START GIVEN ENTRIES
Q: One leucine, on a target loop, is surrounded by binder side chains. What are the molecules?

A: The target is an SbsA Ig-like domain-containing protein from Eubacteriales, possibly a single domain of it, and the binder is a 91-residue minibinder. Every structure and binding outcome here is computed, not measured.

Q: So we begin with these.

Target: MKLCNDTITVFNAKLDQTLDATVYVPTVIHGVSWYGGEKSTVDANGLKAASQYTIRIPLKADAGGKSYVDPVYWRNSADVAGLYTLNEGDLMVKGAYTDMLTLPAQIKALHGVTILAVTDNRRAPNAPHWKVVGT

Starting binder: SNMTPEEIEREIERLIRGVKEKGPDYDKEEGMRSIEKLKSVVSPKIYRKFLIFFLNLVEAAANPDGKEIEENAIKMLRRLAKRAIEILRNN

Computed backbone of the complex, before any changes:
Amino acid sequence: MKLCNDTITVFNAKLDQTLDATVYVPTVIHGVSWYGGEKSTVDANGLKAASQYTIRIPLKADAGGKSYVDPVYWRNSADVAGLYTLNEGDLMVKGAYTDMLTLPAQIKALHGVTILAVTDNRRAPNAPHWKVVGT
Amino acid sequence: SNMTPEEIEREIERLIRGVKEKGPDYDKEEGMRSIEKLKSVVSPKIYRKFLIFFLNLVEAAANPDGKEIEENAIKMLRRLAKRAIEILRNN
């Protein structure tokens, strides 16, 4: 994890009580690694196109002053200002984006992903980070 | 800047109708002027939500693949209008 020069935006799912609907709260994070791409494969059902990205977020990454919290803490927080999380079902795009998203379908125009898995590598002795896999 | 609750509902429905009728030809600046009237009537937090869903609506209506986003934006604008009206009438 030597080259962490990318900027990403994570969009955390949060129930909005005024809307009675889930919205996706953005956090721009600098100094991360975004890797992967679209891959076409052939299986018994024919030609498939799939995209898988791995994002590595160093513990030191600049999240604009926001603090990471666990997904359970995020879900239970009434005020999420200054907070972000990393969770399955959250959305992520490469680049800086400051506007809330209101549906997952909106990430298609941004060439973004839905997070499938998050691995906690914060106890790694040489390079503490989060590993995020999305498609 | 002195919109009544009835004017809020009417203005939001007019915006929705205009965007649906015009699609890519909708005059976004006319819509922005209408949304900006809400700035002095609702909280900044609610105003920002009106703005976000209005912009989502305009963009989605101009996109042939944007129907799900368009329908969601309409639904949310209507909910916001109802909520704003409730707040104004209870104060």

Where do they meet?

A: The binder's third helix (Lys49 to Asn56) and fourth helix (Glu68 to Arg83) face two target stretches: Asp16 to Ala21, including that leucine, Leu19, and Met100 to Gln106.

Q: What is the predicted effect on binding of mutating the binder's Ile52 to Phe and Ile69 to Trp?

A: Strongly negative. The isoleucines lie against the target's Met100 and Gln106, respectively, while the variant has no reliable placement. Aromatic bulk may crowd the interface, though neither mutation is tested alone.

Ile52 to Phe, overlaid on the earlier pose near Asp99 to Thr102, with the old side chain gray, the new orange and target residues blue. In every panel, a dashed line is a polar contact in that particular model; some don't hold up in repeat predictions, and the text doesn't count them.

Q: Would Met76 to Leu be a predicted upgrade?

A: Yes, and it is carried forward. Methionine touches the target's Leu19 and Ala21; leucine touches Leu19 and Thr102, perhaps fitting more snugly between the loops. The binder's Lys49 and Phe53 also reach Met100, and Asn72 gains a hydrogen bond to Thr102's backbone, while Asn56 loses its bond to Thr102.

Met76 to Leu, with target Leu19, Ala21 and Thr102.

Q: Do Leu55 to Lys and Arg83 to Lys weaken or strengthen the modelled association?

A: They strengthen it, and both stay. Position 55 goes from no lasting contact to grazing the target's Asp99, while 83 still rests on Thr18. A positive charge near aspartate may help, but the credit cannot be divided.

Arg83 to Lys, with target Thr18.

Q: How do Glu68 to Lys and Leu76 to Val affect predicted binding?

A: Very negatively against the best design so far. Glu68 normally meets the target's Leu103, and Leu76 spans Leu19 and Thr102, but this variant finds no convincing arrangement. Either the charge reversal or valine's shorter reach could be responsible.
END GIVEN ENTRIES
START GIVEN ENTRIES
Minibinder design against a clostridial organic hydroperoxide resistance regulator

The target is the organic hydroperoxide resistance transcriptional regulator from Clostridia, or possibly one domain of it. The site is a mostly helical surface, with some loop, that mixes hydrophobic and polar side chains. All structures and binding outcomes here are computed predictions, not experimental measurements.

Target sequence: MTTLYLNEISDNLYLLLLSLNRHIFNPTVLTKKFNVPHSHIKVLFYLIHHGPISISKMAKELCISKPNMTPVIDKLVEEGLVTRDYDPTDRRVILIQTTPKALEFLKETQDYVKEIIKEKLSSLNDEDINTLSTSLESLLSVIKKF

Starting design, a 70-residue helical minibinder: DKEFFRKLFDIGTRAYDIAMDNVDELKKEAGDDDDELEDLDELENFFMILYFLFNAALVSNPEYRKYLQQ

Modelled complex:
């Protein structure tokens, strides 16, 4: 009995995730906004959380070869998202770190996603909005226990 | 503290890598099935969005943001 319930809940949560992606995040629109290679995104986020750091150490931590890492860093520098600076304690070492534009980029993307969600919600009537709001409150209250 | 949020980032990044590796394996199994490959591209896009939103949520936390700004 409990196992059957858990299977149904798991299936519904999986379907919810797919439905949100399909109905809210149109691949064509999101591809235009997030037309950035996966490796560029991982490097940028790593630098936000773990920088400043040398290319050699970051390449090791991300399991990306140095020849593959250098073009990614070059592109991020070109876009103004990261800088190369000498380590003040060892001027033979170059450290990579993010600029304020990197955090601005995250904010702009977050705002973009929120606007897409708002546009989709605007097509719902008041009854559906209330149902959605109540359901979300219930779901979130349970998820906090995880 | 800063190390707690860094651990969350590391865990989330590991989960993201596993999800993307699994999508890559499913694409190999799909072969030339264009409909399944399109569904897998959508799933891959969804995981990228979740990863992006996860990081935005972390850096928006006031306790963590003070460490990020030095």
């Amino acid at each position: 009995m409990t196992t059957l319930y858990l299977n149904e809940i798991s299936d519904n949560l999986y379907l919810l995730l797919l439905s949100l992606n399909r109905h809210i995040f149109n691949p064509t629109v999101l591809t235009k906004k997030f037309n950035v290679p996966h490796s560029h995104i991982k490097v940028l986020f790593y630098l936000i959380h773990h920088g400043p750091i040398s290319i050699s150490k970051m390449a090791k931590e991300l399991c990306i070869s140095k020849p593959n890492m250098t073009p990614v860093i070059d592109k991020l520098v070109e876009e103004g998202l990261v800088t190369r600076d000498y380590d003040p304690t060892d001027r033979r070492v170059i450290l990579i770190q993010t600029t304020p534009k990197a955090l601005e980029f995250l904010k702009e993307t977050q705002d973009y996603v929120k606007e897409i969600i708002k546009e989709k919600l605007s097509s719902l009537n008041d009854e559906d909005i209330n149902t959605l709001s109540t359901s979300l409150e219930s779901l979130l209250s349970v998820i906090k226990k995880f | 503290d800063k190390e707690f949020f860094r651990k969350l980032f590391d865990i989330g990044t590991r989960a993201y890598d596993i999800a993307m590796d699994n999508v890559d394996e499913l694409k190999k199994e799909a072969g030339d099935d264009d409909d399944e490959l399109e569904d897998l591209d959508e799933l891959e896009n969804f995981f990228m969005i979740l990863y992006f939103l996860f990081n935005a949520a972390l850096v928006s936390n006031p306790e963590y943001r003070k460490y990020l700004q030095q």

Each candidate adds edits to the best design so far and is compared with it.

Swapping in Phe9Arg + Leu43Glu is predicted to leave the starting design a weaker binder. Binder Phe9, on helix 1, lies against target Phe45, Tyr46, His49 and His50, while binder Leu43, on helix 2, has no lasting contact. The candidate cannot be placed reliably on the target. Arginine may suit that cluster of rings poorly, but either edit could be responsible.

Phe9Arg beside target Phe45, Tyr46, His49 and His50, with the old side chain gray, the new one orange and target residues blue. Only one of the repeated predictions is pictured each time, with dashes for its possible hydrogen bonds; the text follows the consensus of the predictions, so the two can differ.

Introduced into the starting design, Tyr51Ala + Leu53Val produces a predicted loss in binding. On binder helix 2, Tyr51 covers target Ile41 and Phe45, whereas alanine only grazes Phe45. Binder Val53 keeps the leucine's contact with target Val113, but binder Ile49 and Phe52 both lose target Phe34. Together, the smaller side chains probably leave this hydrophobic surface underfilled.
END GIVEN ENTRIES
START GIVEN ENTRIES
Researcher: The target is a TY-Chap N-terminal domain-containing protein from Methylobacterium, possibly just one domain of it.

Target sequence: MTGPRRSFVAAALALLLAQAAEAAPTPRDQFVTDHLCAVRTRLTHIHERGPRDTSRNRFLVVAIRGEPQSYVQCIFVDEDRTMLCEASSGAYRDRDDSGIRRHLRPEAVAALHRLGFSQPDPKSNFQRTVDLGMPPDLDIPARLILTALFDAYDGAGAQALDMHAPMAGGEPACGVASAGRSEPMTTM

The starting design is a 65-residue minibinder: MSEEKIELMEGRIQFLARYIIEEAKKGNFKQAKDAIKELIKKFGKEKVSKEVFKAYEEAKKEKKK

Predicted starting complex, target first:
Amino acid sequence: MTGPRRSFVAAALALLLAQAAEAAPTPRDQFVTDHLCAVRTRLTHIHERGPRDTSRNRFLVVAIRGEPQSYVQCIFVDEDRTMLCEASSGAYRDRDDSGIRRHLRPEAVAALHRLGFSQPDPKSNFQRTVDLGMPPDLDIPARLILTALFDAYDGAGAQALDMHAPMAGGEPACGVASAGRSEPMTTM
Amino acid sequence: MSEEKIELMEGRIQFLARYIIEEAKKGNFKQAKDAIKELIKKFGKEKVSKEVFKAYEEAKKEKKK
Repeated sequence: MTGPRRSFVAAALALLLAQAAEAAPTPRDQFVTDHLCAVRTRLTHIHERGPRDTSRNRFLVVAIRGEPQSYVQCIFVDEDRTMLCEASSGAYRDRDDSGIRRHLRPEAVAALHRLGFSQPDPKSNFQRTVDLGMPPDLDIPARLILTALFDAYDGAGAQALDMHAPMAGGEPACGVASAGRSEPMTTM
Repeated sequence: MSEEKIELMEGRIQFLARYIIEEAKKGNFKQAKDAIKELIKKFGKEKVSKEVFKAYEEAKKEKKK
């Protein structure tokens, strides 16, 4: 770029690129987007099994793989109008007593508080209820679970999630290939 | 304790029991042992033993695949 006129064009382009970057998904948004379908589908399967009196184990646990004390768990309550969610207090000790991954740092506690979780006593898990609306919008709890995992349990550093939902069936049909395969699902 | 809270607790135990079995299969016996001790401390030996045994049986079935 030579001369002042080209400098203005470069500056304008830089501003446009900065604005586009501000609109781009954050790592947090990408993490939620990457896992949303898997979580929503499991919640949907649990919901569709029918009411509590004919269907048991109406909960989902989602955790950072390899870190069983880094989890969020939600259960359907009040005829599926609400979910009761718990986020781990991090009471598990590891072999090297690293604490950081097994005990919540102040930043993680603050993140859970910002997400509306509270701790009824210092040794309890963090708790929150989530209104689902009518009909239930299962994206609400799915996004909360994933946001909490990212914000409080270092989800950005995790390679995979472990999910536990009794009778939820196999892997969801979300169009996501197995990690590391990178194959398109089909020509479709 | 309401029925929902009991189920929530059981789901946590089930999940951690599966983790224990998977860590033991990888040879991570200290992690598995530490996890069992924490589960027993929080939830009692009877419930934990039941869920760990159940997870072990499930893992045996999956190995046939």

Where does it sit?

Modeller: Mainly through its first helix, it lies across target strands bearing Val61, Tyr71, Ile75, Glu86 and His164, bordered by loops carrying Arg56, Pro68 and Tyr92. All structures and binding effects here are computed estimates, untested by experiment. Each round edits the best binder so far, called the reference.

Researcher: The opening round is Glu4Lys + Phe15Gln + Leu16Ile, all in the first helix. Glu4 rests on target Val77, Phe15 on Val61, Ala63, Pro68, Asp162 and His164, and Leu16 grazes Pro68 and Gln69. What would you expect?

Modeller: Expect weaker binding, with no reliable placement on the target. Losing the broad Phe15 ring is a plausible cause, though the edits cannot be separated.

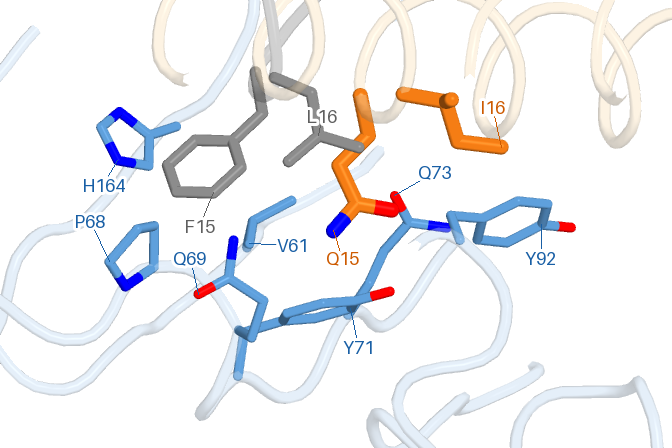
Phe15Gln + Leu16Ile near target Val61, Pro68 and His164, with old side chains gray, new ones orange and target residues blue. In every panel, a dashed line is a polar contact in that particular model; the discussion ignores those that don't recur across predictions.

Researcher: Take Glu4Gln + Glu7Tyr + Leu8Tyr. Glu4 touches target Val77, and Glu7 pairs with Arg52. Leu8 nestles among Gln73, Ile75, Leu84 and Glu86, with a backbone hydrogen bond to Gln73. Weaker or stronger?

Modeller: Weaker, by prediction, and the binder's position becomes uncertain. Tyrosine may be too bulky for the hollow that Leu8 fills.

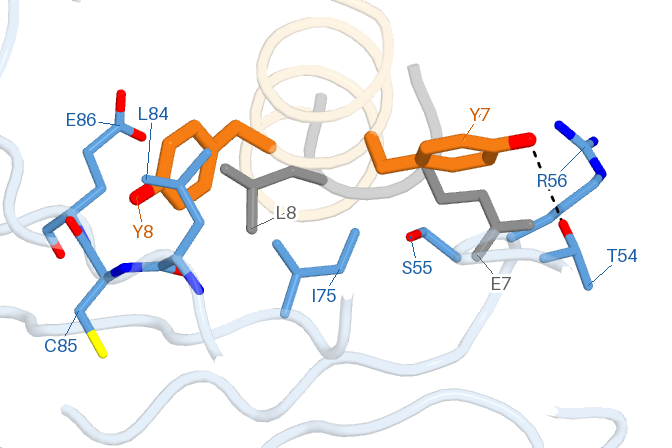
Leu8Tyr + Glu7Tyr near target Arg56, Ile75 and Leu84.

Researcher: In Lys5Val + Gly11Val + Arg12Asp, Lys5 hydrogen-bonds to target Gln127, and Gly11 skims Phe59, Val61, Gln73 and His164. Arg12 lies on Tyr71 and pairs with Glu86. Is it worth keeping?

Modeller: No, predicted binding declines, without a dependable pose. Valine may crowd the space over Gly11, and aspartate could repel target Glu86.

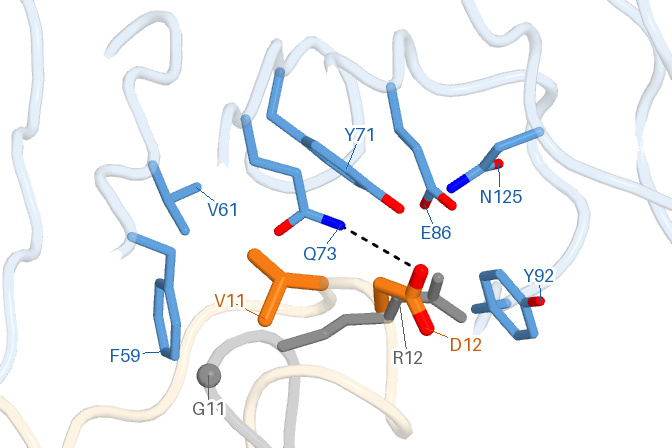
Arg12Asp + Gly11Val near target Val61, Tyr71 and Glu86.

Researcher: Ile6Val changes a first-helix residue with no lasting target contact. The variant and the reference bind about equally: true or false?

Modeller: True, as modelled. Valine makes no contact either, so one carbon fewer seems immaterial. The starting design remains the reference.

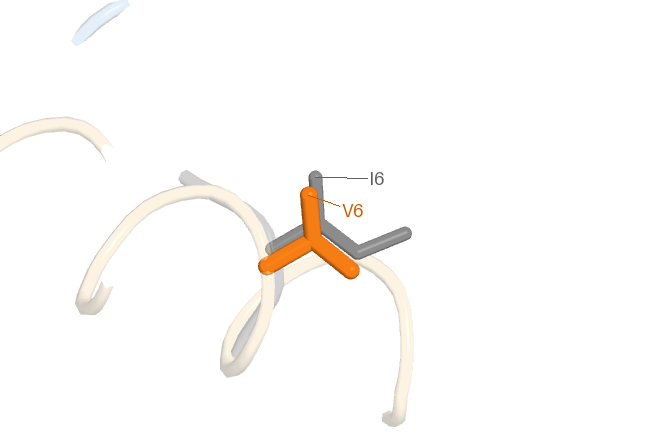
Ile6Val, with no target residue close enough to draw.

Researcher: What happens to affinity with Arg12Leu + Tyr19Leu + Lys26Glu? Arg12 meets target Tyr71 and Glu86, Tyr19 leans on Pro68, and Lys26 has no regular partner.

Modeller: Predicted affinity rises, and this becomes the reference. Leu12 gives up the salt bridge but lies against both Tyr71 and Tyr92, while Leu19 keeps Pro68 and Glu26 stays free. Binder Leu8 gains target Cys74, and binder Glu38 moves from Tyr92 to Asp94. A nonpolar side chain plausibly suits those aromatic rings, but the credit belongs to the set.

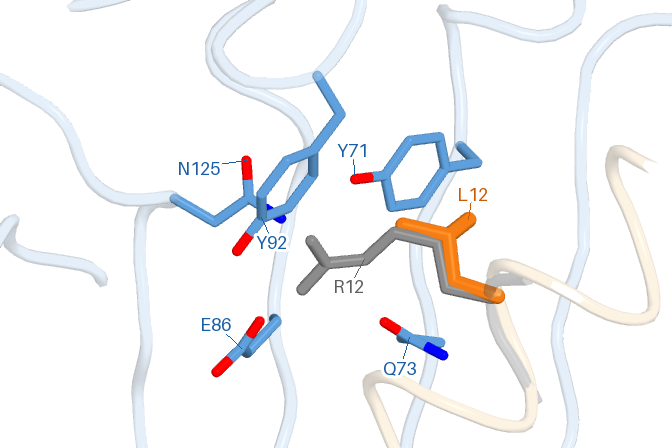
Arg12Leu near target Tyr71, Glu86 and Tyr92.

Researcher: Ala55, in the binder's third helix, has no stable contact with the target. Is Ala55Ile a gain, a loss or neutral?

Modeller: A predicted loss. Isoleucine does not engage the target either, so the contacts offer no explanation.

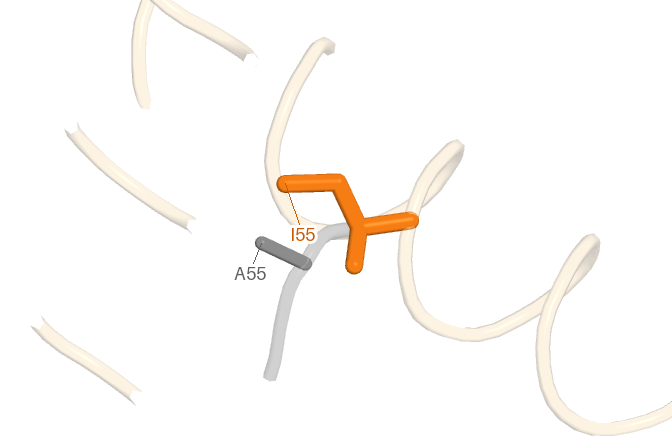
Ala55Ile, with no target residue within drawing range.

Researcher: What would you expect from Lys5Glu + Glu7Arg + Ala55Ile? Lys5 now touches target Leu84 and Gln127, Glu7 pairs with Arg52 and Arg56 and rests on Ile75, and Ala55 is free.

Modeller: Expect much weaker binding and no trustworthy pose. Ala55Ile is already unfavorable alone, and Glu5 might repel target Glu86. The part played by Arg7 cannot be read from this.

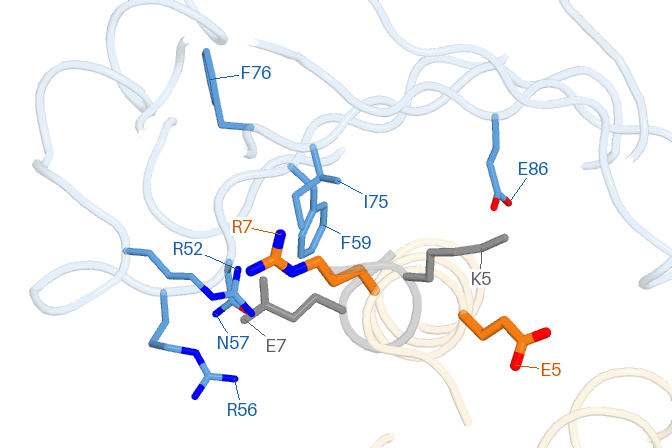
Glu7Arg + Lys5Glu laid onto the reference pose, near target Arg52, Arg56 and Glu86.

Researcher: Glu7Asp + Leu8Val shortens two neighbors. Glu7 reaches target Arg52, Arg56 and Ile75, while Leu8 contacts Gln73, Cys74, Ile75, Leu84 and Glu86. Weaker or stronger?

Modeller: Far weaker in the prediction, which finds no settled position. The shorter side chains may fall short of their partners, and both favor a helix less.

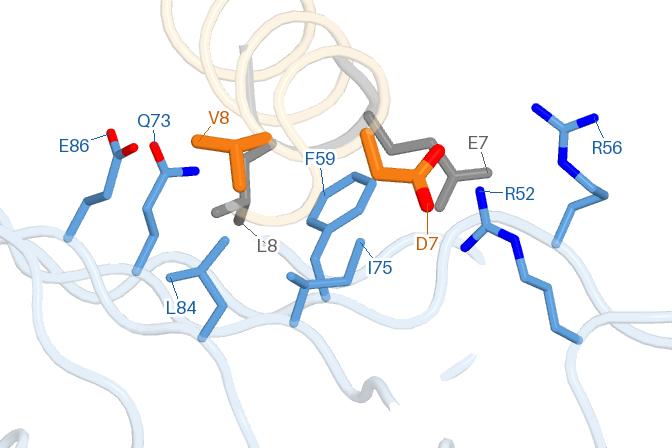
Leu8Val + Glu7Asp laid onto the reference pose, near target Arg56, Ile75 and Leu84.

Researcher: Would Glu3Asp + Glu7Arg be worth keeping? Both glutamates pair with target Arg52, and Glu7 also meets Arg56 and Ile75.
END GIVEN ENTRIES
- [REQUIREMENT]:
Starting with the line that holds "Q: One leucine, on" and ending with the line that holds "Computed backbone of", retype every line in the data above exactly, and nothing else.

- [WRITTEN SOLUTION]:
Q: One leucine, on a target loop, is surrounded by binder side chains. What are the molecules?

A: The target is an SbsA Ig-like domain-containing protein from Eubacteriales, possibly a single domain of it, and the binder is a 91-residue minibinder. Every structure and binding outcome here is computed, not measured.

Q: So we begin with these.

Target: MKLCNDTITVFNAKLDQTLDATVYVPTVIHGVSWYGGEKSTVDANGLKAASQYTIRIPLKADAGGKSYVDPVYWRNSADVAGLYTLNEGDLMVKGAYTDMLTLPAQIKALHGVTILAVTDNRRAPNAPHWKVVGT

Starting binder: SNMTPEEIEREIERLIRGVKEKGPDYDKEEGMRSIEKLKSVVSPKIYRKFLIFFLNLVEAAANPDGKEIEENAIKMLRRLAKRAIEILRNN

Computed backbone of the complex, before any changes:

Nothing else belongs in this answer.